ANSWERS: 8
  • We have explored space. It may not result in finding life on other planets...but there's more out there than just "planets" to discover.
  • Thirteen missions to Mars costs as much as one mission in Iraq. I think that we'd better take a look at that before we close down NASA. NASA wants 17,309,000,000 as its budget. The Iraq war is estimated to cost around 140,000,000,000. Sure, 17 billion dollars would be useful for education. However, NASA does a lot of other things than just send up spaceships. They do a lot of research on important things, from medicine to geology.
  • Space exploration really took off during the Cold War and was part of the one-upmanship involved in that conflict. What have we gained? More knowledge and a lot of space debris floating around the planet. Return on investment? Hard to say as it is almost impossible to calculate the total investment. We have a really nice picture called 'Earthrise.' If we had spent the money on education? Again hard to say, but hopefully we would have people graduating from high school who could spell better and construct a sentence better than some of the people here on AB.
  • My theory is that space exploration was originally a way for the government to hide defense spending. If you could land a man on the moon with in a few hundred feet of a targeted area. Surely you could deploy a atomic bomb within a block of the Kremlin in Moscow. Now a days, I'm not sure what the purpose is.
  • isn't space exploration "educational"?
  • As for why, I think in addition to the other answers here, we're simply *made* to do it. As a species, given the resources, we always want to know what's over 'the next horizon'. The result is that we've gained knowledge, simple as that. The knowledge, from materials to adaptions of mechanisms does have practical uses, many of them positive. What if? is really hard to answer.
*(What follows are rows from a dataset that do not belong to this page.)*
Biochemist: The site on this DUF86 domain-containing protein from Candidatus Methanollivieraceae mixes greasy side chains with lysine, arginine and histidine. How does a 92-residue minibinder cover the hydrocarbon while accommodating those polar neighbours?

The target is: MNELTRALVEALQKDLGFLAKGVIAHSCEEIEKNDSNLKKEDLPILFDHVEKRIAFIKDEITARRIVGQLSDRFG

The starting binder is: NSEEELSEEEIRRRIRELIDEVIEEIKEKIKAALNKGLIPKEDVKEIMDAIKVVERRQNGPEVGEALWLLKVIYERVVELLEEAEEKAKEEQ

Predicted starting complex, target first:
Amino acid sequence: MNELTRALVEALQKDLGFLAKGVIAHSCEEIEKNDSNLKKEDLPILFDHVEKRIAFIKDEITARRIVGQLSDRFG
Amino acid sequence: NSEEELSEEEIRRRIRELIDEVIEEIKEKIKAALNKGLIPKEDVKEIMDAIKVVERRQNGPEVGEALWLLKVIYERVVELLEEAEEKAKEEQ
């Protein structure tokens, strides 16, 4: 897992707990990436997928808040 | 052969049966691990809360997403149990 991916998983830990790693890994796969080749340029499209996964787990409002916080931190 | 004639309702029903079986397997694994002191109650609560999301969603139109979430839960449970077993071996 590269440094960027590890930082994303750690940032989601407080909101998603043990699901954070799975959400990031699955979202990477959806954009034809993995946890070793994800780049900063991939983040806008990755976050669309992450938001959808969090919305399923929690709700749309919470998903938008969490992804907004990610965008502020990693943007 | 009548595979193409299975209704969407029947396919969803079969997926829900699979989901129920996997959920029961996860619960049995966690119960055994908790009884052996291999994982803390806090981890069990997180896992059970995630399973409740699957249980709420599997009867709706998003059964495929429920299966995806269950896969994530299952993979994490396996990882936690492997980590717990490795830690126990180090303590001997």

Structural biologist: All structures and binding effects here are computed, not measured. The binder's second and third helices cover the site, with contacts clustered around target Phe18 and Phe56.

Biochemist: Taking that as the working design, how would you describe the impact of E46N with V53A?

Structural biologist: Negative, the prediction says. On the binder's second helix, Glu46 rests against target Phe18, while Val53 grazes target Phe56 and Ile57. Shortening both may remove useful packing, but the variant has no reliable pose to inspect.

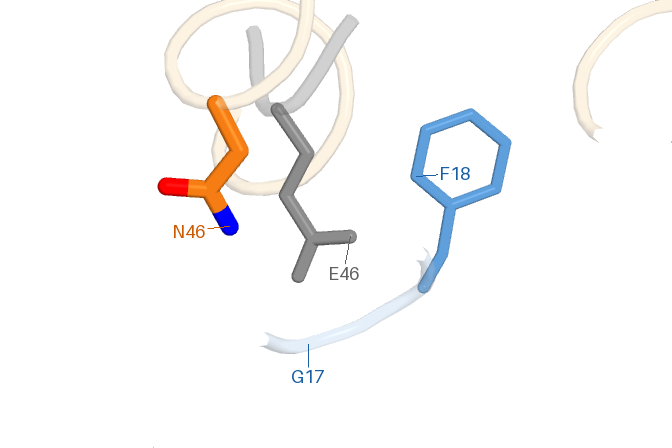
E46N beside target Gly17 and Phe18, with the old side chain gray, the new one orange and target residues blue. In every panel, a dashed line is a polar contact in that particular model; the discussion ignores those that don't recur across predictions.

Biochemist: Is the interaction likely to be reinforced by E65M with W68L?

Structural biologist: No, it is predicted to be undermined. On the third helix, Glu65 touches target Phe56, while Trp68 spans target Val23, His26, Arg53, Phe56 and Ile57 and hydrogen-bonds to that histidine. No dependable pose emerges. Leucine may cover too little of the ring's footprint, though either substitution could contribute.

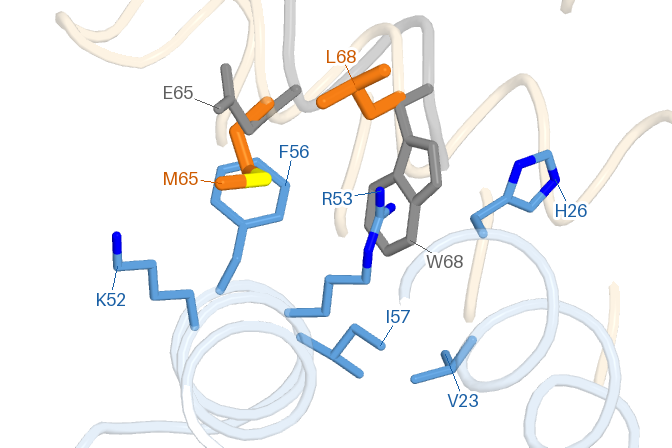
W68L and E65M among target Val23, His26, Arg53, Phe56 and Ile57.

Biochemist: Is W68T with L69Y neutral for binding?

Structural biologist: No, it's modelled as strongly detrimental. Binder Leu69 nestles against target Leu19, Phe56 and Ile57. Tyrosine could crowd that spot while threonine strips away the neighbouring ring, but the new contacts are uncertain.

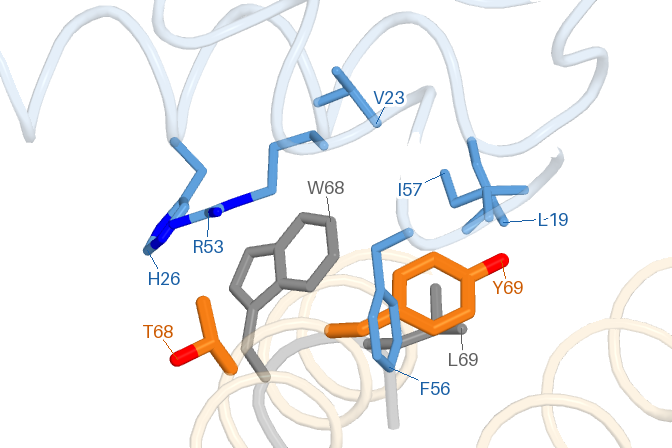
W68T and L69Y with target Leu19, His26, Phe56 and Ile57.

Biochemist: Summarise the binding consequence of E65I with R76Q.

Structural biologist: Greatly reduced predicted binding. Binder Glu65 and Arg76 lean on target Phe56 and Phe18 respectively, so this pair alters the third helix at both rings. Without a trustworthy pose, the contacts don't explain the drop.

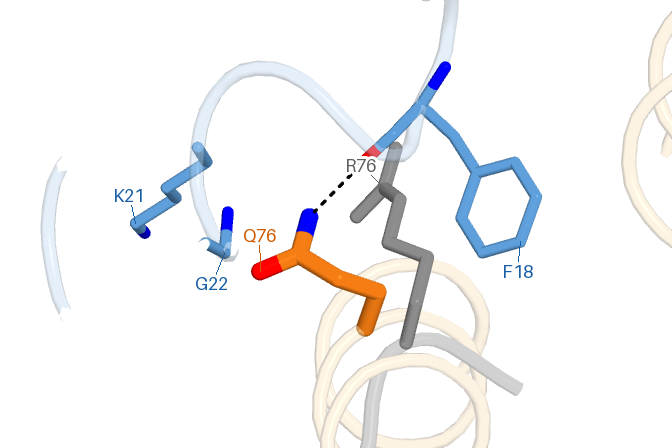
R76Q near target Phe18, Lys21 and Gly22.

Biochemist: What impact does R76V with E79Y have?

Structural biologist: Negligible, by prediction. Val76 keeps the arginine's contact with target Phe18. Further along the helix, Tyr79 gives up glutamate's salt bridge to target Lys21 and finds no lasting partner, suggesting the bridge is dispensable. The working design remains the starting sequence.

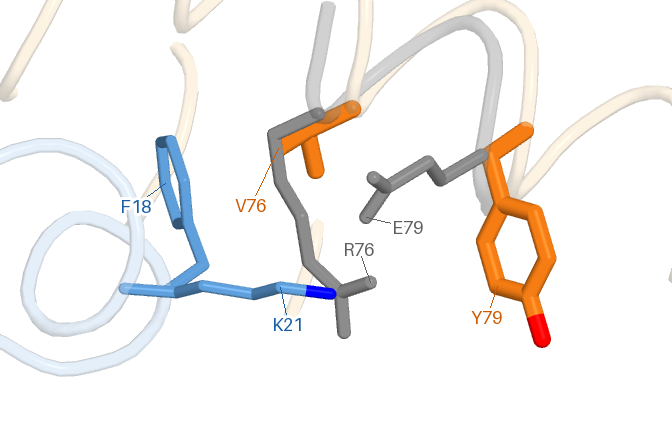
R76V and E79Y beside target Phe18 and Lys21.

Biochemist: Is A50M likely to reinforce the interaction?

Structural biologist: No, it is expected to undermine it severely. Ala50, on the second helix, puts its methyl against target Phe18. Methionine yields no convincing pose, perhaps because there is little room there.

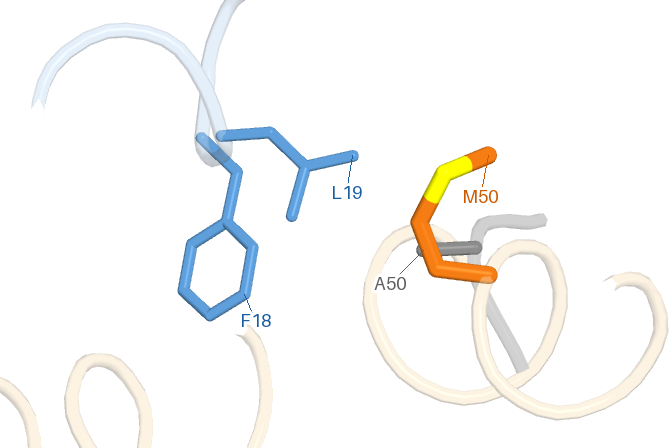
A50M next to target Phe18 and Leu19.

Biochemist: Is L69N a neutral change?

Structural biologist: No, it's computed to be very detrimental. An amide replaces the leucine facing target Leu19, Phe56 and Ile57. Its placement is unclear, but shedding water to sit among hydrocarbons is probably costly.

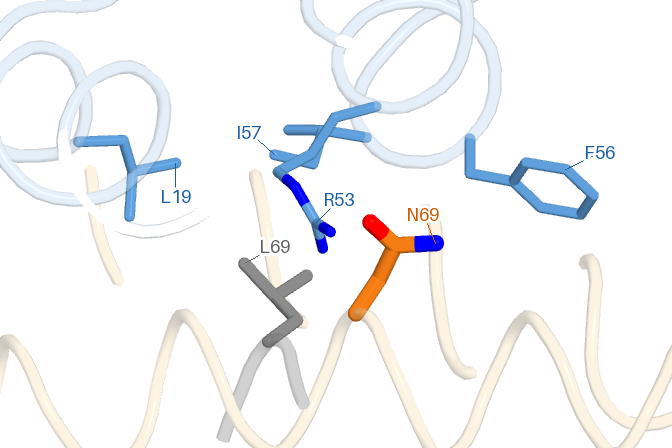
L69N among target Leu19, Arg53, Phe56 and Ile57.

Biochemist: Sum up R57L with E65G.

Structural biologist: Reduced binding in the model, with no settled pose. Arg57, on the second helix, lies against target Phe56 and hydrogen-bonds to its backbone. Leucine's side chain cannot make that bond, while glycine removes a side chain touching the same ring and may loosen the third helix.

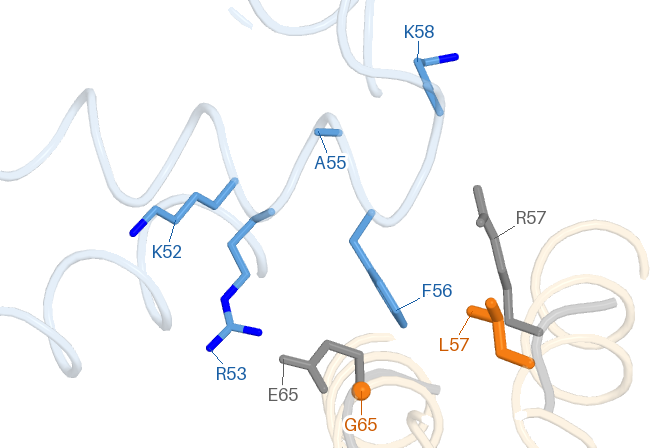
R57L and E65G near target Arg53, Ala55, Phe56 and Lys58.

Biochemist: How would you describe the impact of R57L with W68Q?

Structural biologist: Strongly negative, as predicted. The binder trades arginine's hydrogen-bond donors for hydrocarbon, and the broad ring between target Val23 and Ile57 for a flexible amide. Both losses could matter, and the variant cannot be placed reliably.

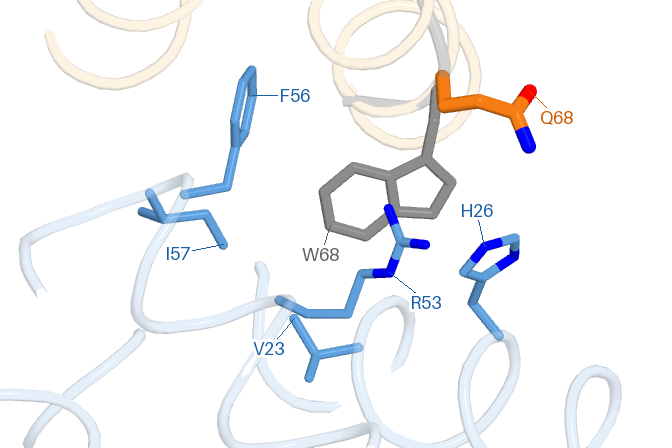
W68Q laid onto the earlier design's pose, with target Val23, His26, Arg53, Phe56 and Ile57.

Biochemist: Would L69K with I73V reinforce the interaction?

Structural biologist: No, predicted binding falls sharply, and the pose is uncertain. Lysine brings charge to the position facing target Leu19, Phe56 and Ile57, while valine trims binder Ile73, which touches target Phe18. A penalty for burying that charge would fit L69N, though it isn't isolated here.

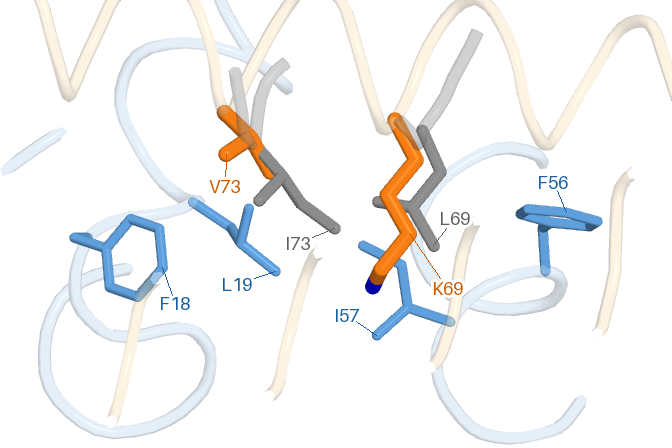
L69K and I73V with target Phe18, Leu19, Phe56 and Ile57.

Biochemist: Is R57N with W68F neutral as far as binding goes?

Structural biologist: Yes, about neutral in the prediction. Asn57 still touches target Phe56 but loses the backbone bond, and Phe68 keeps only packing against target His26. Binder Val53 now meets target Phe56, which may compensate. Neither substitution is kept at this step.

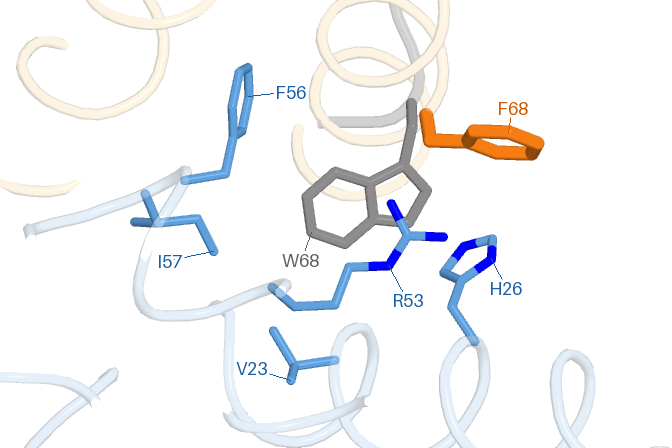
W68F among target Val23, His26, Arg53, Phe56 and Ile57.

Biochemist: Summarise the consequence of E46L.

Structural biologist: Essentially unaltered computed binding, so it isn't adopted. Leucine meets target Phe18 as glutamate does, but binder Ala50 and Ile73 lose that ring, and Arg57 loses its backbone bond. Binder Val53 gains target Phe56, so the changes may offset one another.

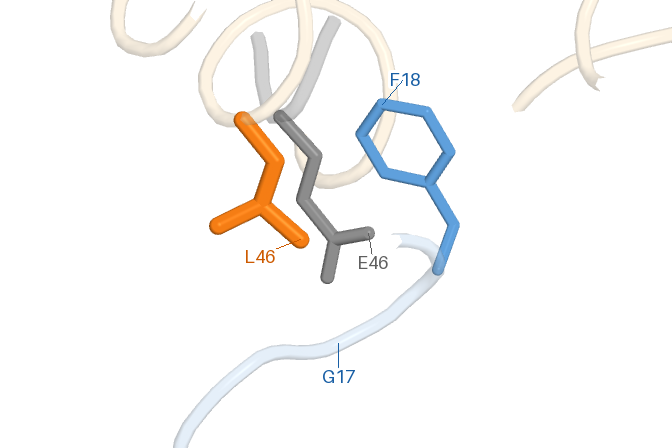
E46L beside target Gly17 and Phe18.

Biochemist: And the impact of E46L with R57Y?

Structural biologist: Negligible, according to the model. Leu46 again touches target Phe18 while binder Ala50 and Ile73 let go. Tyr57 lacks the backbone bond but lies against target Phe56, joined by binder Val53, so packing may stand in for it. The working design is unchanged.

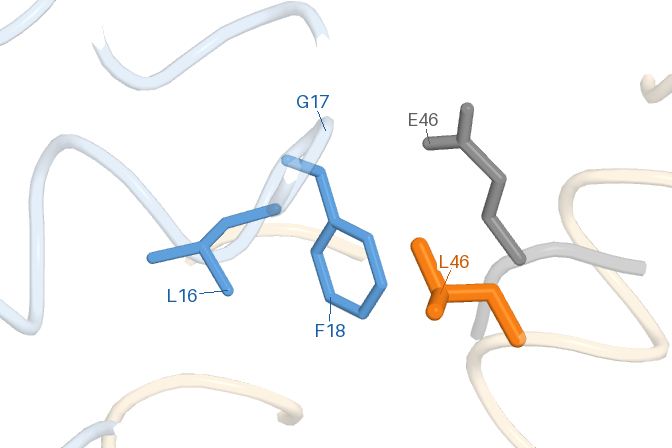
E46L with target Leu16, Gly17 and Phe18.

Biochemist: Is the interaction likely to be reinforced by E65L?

More people with useful skills would almost certainly be the result. They'd be a benefit, no doubt but, as a species and on an individual level, we're very attracted to glittery things. It may seem like knowledge for it's own sake, but firefighters have benefited, as has anyone who has undergone dialysis or survived with an artificial heart until a transplant can take place. If we don't find out new things, I think eventually we'll lose the fascination with learning, and stagnate as a species.
  • What if somebody had asked the same question before America was discovered? We'd have half the population of the USA squeezed into Ireland and Italy - strange that none of them claim an English background;-)
  • The ultimate reason for space exploration is that we have to find a new planet to populate before the sun explodes and takes this one with it.